Diq menjelaskan, Revisi KUHAP akan diselesaikan terlebih dahulu. Sebab hal itu akan menjadi sebuah landasan untuk memperlancar pembahasan RUU Perampasan Aset.
"Jadi hukum acara pidana itu dalam pandangan saya itu seperti ini apa namanya landasan, lalu ada lampu-lampu yang menerangi landasan itu. Jadi malam hari pun pesawat bisa landing bisa take off sehingga kemudian landingnya bagus take offnya bagus," tuturnya.
"Jadi kalau hukum acara pidana kita nanti melibatkan partisipasi publik yang baik lalu pasal-pasal yang mengaturnya juga baik. Maka saya percaya nanti RUU Perampasan Aset ketika dibentuk, ketika disahkan itu akan enak naiknya," sambungnya.
Advertisement
Nasir mengungkapkan, jika Revisi KUHAP direncanakan bisa rampung dan disahkan pada 31 Desember 2025.
"Ya rencananya nih akan disahkan itu tanggal 31 Desember 2025. Kenapa? Karena hukum acara pidana kita yang sekarang ini berlaku itu juga disahkan pada tanggal 31 Desember. Mudah-mudahan bisa terwujud seperti itu," katanya.
Atas hal itu, kemungkinan besar RUU Perampasan Aset baru bisa dibahas pada tahun depan. Dia menyebut, Komisi III DPR siap melanjutkan keinginan pembahasan RUU Perampasan Aset.

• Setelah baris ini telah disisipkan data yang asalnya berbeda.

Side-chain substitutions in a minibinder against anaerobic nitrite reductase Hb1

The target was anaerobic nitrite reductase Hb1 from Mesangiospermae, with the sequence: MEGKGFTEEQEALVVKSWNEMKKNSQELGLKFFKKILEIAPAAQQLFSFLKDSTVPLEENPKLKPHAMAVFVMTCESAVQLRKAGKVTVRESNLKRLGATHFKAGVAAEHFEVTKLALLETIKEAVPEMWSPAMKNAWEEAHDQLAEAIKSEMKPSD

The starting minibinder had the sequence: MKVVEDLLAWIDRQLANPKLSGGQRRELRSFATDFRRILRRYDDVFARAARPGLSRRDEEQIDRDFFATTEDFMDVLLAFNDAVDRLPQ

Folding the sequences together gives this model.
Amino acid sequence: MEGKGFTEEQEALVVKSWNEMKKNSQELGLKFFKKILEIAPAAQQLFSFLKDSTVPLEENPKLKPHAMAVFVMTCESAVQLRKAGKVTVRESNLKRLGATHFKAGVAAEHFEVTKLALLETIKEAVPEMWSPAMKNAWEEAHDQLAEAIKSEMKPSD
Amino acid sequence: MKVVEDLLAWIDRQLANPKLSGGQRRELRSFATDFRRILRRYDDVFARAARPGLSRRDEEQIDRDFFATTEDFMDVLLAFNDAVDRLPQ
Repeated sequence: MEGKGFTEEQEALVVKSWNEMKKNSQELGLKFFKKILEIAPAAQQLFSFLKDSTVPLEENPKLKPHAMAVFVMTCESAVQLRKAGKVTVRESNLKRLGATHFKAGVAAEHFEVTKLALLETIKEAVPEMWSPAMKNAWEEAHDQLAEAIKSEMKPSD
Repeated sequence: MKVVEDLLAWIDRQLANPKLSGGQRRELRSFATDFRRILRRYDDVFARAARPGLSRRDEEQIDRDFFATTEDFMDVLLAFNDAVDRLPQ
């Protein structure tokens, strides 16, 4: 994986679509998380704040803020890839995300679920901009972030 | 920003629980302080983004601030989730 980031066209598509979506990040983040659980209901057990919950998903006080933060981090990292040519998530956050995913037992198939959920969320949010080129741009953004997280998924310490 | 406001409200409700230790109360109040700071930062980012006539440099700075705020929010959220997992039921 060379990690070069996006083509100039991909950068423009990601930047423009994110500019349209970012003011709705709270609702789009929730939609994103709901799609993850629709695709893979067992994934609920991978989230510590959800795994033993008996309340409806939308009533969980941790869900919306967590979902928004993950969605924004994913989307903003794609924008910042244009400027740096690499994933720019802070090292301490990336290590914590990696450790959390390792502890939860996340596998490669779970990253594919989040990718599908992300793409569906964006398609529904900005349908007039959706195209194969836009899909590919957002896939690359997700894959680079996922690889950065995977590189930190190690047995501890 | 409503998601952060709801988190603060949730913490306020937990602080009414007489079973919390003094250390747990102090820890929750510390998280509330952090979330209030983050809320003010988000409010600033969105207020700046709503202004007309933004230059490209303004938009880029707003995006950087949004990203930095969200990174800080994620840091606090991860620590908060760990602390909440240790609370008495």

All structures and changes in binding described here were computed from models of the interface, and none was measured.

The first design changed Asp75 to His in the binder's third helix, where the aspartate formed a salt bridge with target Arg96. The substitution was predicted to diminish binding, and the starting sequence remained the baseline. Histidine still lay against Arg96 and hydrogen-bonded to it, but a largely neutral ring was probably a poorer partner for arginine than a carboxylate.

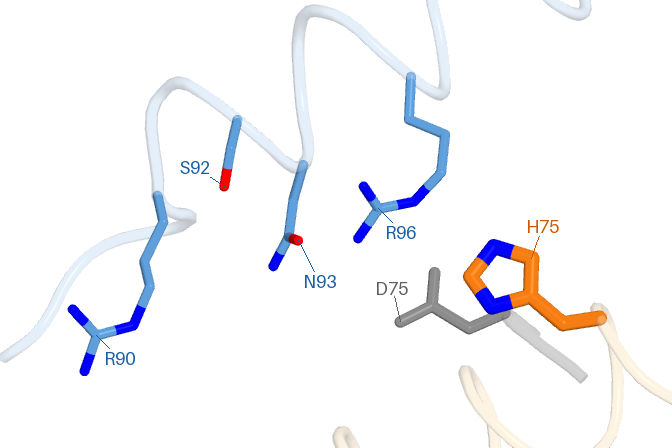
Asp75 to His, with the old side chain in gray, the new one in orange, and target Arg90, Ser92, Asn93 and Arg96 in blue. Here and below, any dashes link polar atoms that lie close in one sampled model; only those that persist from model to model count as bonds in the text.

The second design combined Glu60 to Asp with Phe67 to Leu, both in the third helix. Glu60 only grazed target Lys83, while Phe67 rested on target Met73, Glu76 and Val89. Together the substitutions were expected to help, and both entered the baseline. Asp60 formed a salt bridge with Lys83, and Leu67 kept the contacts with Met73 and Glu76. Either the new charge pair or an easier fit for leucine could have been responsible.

"Ya melanjutkan. Melanjutkan dalam arti sebenarnya melanjutkan keinginan. Bukan melanjutkan pembahasan ya. Karena ini belum dibahas kan. Melanjutkan keinginan bukan melanjutkan pembahasan. Nanti salah lagi kan karen kita kan pernah ada carry over macam-macam dan sebagainya," pungkasnya.
Advertisement
Sebelumnya, Presiden Prabowo Subianto, menegaskan komitmennya untuk memberantas korupsi. Secara tegas, Prabowo mendukung disahkannya Rancangan Undang-Undang tentang Prampasan Aset.
Hal itu disampaikan Prabowo dalam sambutannya di hadapan massa buruh dalam acara perayaan Hari Buruh Internasional di Kawasan Monas, Jakarta Pusat, Kamis (1/5).
"Saudara-saudara, dalam rangka juga pemberantasan korupsi saya mendukung UU perampasan aset saya mendukung enak aja udah nyolong enggak mau kembalikan aset gue tarik aja lah itu. Setuju?," kata Prabowo di hadapan massa.